Only lines holding "What" are wanted; copy each of them from the records below.

○ ○ ○ ○ ○

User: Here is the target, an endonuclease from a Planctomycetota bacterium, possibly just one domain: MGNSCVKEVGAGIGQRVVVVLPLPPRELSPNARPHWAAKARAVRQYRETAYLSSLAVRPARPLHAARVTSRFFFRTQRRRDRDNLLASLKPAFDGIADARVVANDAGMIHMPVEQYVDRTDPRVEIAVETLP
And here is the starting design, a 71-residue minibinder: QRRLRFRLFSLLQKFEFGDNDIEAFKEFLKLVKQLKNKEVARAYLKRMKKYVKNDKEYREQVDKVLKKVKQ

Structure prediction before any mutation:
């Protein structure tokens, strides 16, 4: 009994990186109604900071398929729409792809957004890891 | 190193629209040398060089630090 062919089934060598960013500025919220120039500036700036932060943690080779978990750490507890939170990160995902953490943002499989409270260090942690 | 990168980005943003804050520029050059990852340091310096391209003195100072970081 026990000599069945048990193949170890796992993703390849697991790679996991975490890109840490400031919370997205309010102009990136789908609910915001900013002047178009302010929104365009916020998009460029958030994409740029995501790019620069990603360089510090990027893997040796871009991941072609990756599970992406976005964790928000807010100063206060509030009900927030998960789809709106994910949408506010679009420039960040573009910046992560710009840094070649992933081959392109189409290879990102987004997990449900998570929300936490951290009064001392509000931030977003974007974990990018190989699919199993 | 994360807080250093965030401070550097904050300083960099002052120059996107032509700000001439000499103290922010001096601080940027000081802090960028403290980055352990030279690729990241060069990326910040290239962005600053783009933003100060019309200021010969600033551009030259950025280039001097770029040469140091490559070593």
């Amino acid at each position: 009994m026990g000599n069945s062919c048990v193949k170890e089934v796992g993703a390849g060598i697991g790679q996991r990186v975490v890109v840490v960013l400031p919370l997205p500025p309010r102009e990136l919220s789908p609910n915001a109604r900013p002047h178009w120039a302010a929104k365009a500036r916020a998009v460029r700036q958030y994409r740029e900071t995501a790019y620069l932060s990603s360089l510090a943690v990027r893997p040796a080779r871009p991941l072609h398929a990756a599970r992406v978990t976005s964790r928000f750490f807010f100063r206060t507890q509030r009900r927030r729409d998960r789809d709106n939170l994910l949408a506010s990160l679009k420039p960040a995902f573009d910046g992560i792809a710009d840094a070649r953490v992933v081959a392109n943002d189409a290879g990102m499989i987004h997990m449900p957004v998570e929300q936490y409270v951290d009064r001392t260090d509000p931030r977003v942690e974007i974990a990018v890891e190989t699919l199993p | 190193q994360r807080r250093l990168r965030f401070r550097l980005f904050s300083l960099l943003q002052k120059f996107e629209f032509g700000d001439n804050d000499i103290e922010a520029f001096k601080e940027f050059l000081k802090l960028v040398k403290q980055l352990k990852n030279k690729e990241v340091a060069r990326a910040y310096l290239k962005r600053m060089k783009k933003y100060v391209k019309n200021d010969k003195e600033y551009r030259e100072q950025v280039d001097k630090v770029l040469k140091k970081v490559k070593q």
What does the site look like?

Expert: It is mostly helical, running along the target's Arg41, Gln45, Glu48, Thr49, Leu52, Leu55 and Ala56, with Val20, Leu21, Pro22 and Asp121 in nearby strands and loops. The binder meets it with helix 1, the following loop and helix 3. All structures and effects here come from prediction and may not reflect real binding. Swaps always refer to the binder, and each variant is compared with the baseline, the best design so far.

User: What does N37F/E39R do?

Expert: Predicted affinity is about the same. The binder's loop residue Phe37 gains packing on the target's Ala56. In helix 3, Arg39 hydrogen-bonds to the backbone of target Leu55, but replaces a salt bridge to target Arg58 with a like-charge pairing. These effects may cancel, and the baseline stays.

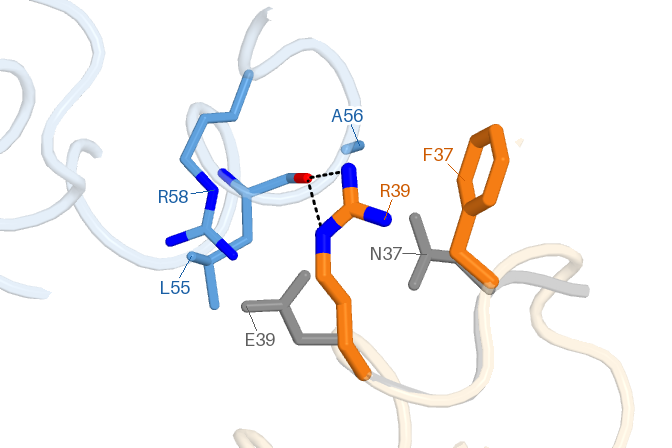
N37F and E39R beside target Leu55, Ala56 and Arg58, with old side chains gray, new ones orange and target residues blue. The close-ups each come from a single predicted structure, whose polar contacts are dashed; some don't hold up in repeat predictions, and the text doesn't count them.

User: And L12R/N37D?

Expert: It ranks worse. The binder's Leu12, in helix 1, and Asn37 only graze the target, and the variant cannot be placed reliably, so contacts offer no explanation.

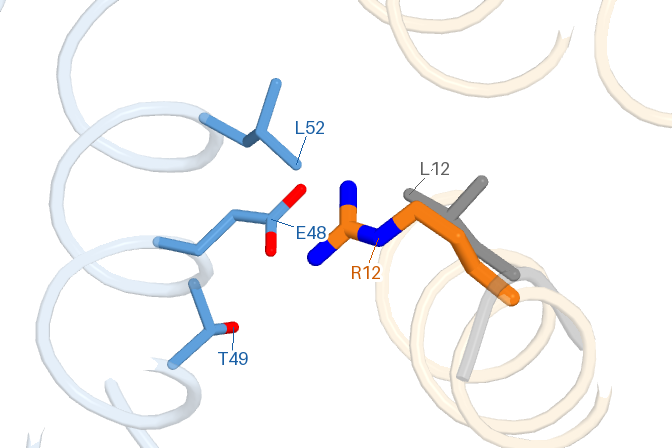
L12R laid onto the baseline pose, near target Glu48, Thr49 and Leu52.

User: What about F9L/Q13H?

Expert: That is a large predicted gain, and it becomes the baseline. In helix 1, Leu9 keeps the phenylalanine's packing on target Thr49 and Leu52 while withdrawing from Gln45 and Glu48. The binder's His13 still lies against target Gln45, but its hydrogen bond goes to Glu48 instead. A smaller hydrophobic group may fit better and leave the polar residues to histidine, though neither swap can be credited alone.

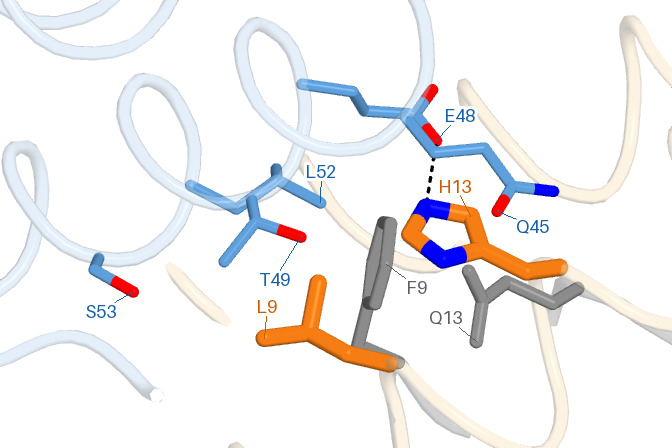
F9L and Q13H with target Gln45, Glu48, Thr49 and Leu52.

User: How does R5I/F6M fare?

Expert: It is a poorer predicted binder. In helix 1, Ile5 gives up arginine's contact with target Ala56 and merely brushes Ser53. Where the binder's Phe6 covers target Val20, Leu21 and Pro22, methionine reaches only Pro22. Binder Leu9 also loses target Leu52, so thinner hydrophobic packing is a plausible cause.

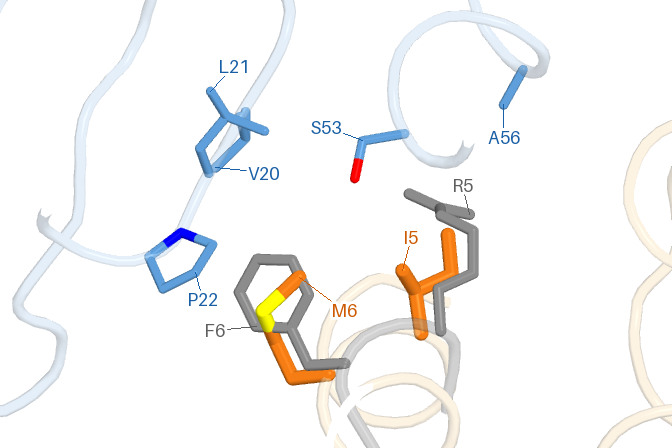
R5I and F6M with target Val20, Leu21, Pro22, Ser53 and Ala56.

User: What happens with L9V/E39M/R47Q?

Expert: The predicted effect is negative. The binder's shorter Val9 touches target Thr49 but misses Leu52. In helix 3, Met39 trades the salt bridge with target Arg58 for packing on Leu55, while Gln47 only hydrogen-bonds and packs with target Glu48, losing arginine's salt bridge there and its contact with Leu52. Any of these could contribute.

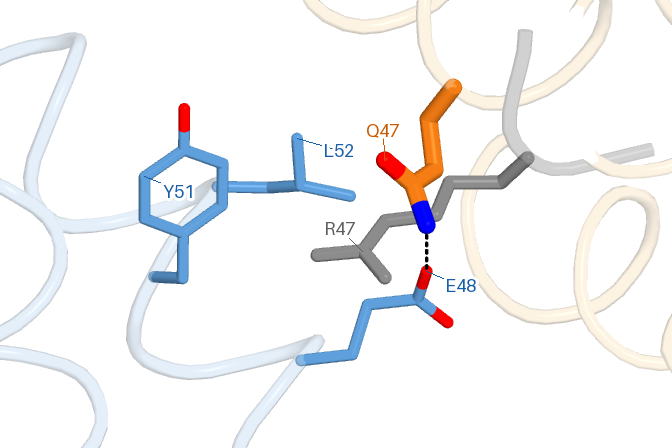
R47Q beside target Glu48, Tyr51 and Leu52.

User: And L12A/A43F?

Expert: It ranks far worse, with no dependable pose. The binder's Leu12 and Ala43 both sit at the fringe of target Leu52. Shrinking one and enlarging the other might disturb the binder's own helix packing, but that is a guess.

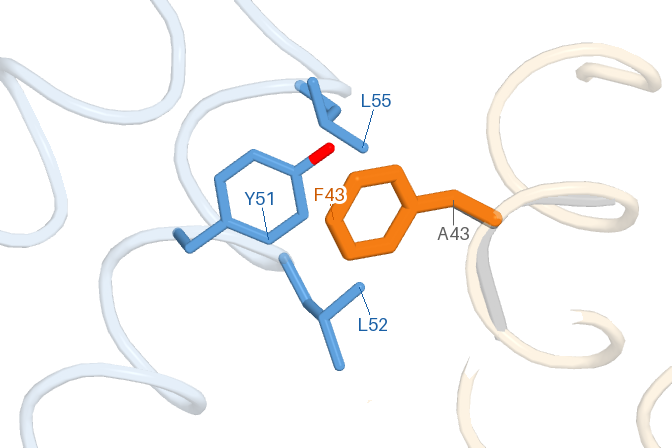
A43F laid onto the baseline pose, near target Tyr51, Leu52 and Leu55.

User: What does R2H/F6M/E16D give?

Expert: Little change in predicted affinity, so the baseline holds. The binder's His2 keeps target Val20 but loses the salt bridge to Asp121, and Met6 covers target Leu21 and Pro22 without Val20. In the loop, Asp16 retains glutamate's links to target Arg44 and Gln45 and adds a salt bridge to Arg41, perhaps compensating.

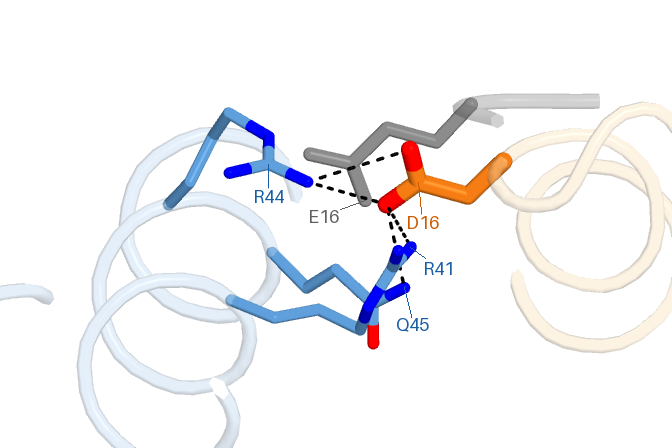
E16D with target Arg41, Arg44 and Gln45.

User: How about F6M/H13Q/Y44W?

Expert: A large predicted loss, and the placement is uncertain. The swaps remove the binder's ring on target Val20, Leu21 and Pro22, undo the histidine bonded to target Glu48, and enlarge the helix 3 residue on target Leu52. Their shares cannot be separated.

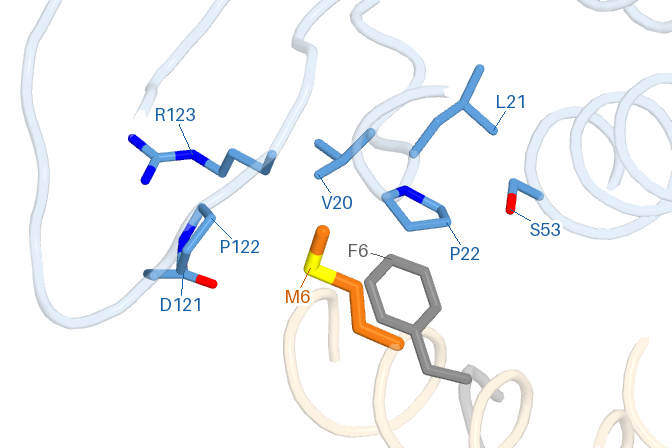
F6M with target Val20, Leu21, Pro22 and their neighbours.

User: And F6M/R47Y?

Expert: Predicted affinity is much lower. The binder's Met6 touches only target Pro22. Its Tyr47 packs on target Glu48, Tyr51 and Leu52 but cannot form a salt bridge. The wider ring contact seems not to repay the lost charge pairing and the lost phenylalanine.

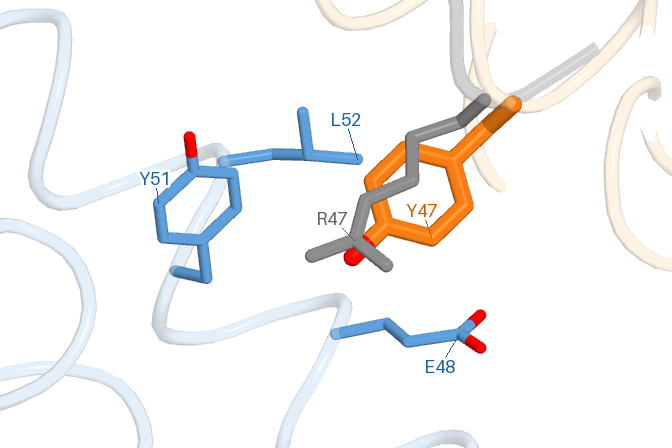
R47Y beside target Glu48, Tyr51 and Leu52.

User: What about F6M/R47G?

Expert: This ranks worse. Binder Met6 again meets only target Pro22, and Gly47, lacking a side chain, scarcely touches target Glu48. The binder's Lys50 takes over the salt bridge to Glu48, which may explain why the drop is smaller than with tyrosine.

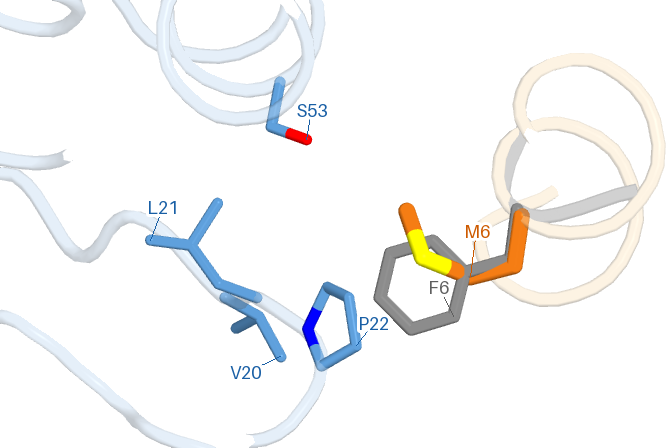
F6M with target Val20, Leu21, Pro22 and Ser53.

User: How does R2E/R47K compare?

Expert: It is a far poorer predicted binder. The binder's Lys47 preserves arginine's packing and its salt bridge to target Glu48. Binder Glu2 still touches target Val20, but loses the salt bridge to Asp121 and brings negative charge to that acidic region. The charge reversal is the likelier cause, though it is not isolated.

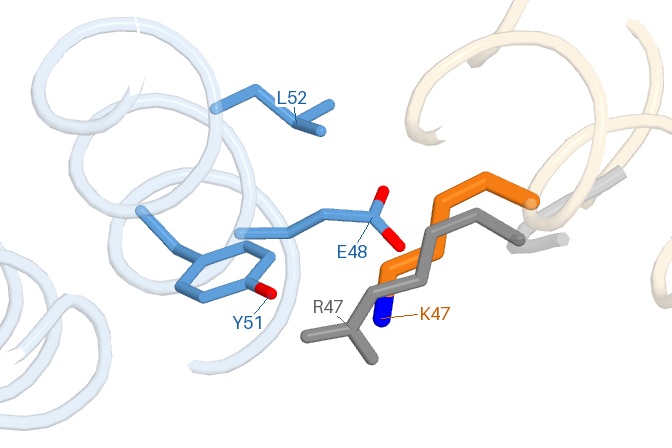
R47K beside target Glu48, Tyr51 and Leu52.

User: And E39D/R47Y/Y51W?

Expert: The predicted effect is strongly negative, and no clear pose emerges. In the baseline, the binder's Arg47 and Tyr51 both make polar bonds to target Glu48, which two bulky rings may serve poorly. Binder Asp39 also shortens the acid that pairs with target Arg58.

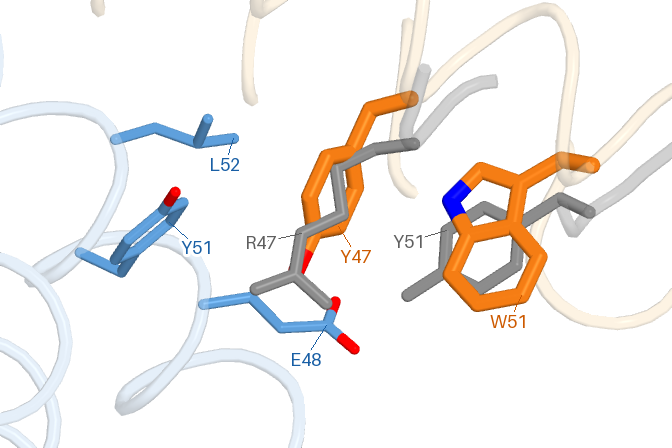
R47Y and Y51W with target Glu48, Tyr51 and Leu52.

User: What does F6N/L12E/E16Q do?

○ ○ ○ ○ ○

> EXPECTED ANSWER
What does the site look like?
User: What does N37F/E39R do?
User: What about F9L/Q13H?
User: What happens with L9V/E39M/R47Q?
User: What does R2H/F6M/E16D give?
User: What about F6M/R47G?
User: What does F6N/L12E/E16Q do?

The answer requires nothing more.